Exercise:
Quote the entries that follow exactly, leaving none out.

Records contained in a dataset
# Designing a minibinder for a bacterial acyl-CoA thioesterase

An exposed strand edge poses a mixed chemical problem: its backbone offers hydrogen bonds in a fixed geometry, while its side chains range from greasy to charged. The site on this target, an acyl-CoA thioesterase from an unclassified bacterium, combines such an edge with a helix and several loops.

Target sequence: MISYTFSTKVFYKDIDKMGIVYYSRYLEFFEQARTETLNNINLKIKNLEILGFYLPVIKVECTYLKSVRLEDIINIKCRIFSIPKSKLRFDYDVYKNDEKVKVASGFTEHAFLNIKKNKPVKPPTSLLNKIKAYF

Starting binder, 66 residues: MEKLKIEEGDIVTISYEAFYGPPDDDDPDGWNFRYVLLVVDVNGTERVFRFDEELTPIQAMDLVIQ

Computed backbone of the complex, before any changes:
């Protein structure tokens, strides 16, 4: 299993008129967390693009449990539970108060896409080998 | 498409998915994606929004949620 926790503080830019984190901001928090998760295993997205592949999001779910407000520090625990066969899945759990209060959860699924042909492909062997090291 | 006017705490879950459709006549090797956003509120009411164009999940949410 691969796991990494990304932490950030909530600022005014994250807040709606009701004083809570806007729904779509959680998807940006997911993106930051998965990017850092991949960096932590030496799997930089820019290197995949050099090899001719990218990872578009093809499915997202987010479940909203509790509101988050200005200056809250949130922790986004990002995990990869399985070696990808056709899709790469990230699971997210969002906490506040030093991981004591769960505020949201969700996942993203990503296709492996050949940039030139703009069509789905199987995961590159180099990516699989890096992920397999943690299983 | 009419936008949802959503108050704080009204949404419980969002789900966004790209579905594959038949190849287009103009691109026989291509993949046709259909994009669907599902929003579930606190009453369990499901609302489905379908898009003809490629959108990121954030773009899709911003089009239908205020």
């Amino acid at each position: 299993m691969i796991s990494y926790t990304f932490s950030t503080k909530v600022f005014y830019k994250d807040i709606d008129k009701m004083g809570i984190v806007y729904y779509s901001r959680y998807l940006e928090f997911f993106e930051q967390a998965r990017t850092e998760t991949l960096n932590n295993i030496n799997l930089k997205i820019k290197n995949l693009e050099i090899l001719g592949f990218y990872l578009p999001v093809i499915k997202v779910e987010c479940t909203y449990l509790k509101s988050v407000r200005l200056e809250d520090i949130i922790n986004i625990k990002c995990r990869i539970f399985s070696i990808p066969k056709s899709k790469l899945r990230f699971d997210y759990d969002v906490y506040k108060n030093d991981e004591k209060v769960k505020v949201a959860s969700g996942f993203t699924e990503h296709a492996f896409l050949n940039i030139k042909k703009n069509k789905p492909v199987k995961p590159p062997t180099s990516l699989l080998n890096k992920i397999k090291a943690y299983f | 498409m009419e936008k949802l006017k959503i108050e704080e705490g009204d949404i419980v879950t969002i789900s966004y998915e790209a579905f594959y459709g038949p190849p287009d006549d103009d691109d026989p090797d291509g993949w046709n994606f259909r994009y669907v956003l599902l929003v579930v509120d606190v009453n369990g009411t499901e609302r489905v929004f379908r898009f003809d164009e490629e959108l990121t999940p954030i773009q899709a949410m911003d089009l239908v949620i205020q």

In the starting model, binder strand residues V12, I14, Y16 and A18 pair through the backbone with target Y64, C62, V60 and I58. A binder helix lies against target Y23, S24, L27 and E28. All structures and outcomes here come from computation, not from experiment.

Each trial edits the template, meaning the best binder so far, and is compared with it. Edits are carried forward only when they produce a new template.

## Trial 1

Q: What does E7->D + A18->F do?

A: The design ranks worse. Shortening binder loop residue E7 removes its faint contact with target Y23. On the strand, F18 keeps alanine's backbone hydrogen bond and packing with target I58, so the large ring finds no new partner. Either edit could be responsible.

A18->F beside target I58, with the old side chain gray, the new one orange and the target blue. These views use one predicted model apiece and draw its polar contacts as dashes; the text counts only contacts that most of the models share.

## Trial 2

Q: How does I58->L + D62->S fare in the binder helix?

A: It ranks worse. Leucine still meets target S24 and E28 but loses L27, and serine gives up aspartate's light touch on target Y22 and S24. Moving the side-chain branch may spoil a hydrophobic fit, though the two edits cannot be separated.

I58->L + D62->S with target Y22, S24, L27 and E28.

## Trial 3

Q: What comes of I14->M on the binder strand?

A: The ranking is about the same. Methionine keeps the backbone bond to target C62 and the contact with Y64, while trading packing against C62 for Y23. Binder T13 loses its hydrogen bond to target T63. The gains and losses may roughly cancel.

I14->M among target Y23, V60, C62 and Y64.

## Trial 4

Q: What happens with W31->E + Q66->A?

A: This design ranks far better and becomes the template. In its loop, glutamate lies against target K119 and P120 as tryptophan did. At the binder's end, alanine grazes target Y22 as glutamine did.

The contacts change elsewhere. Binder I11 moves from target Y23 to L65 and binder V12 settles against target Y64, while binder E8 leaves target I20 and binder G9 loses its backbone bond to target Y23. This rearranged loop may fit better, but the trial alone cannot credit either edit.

Response area:
# Designing a minibinder for a bacterial acyl-CoA thioesterase

An exposed strand edge poses a mixed chemical problem: its backbone offers hydrogen bonds in a fixed geometry, while its side chains range from greasy to charged. The site on this target, an acyl-CoA thioesterase from an unclassified bacterium, combines such an edge with a helix and several loops.

Target sequence: MISYTFSTKVFYKDIDKMGIVYYSRYLEFFEQARTETLNNINLKIKNLEILGFYLPVIKVECTYLKSVRLEDIINIKCRIFSIPKSKLRFDYDVYKNDEKVKVASGFTEHAFLNIKKNKPVKPPTSLLNKIKAYF

Starting binder, 66 residues: MEKLKIEEGDIVTISYEAFYGPPDDDDPDGWNFRYVLLVVDVNGTERVFRFDEELTPIQAMDLVIQ

Computed backbone of the complex, before any changes:
């Protein structure tokens, strides 16, 4: 299993008129967390693009449990539970108060896409080998 | 498409998915994606929004949620 926790503080830019984190901001928090998760295993997205592949999001779910407000520090625990066969899945759990209060959860699924042909492909062997090291 | 006017705490879950459709006549090797956003509120009411164009999940949410 691969796991990494990304932490950030909530600022005014994250807040709606009701004083809570806007729904779509959680998807940006997911993106930051998965990017850092991949960096932590030496799997930089820019290197995949050099090899001719990218990872578009093809499915997202987010479940909203509790509101988050200005200056809250949130922790986004990002995990990869399985070696990808056709899709790469990230699971997210969002906490506040030093991981004591769960505020949201969700996942993203990503296709492996050949940039030139703009069509789905199987995961590159180099990516699989890096992920397999943690299983 | 009419936008949802959503108050704080009204949404419980969002789900966004790209579905594959038949190849287009103009691109026989291509993949046709259909994009669907599902929003579930606190009453369990499901609302489905379908898009003809490629959108990121954030773009899709911003089009239908205020």
């Amino acid at each position: 299993m691969i796991s990494y926790t990304f932490s950030t503080k909530v600022f005014y830019k994250d807040i709606d008129k009701m004083g809570i984190v806007y729904y779509s901001r959680y998807l940006e928090f997911f993106e930051q967390a998965r990017t850092e998760t991949l960096n932590n295993i030496n799997l930089k997205i820019k290197n995949l693009e050099i090899l001719g592949f990218y990872l578009p999001v093809i499915k997202v779910e987010c479940t909203y449990l509790k509101s988050v407000r200005l200056e809250d520090i949130i922790n986004i625990k990002c995990r990869i539970f399985s070696i990808p066969k056709s899709k790469l899945r990230f699971d997210y759990d969002v906490y506040k108060n030093d991981e004591k209060v769960k505020v949201a959860s969700g996942f993203t699924e990503h296709a492996f896409l050949n940039i030139k042909k703009n069509k789905p492909v199987k995961p590159p062997t180099s990516l699989l080998n890096k992920i397999k090291a943690y299983f | 498409m009419e936008k949802l006017k959503i108050e704080e705490g009204d949404i419980v879950t969002i789900s966004y998915e790209a579905f594959y459709g038949p190849p287009d006549d103009d691109d026989p090797d291509g993949w046709n994606f259909r994009y669907v956003l599902l929003v579930v509120d606190v009453n369990g009411t499901e609302r489905v929004f379908r898009f003809d164009e490629e959108l990121t999940p954030i773009q899709a949410m911003d089009l239908v949620i205020q």

In the starting model, binder strand residues V12, I14, Y16 and A18 pair through the backbone with target Y64, C62, V60 and I58. A binder helix lies against target Y23, S24, L27 and E28. All structures and outcomes here come from computation, not from experiment.

Each trial edits the template, meaning the best binder so far, and is compared with it. Edits are carried forward only when they produce a new template.

## Trial 1

Q: What does E7->D + A18->F do?

A: The design ranks worse. Shortening binder loop residue E7 removes its faint contact with target Y23. On the strand, F18 keeps alanine's backbone hydrogen bond and packing with target I58, so the large ring finds no new partner. Either edit could be responsible.

A18->F beside target I58, with the old side chain gray, the new one orange and the target blue. These views use one predicted model apiece and draw its polar contacts as dashes; the text counts only contacts that most of the models share.

## Trial 2

Q: How does I58->L + D62->S fare in the binder helix?

A: It ranks worse. Leucine still meets target S24 and E28 but loses L27, and serine gives up aspartate's light touch on target Y22 and S24. Moving the side-chain branch may spoil a hydrophobic fit, though the two edits cannot be separated.

I58->L + D62->S with target Y22, S24, L27 and E28.

## Trial 3

Q: What comes of I14->M on the binder strand?

A: The ranking is about the same. Methionine keeps the backbone bond to target C62 and the contact with Y64, while trading packing against C62 for Y23. Binder T13 loses its hydrogen bond to target T63. The gains and losses may roughly cancel.

I14->M among target Y23, V60, C62 and Y64.

## Trial 4

Q: What happens with W31->E + Q66->A?

A: This design ranks far better and becomes the template. In its loop, glutamate lies against target K119 and P120 as tryptophan did. At the binder's end, alanine grazes target Y22 as glutamine did.

The contacts change elsewhere. Binder I11 moves from target Y23 to L65 and binder V12 settles against target Y64, while binder E8 leaves target I20 and binder G9 loses its backbone bond to target Y23. This rearranged loop may fit better, but the trial alone cannot credit either edit.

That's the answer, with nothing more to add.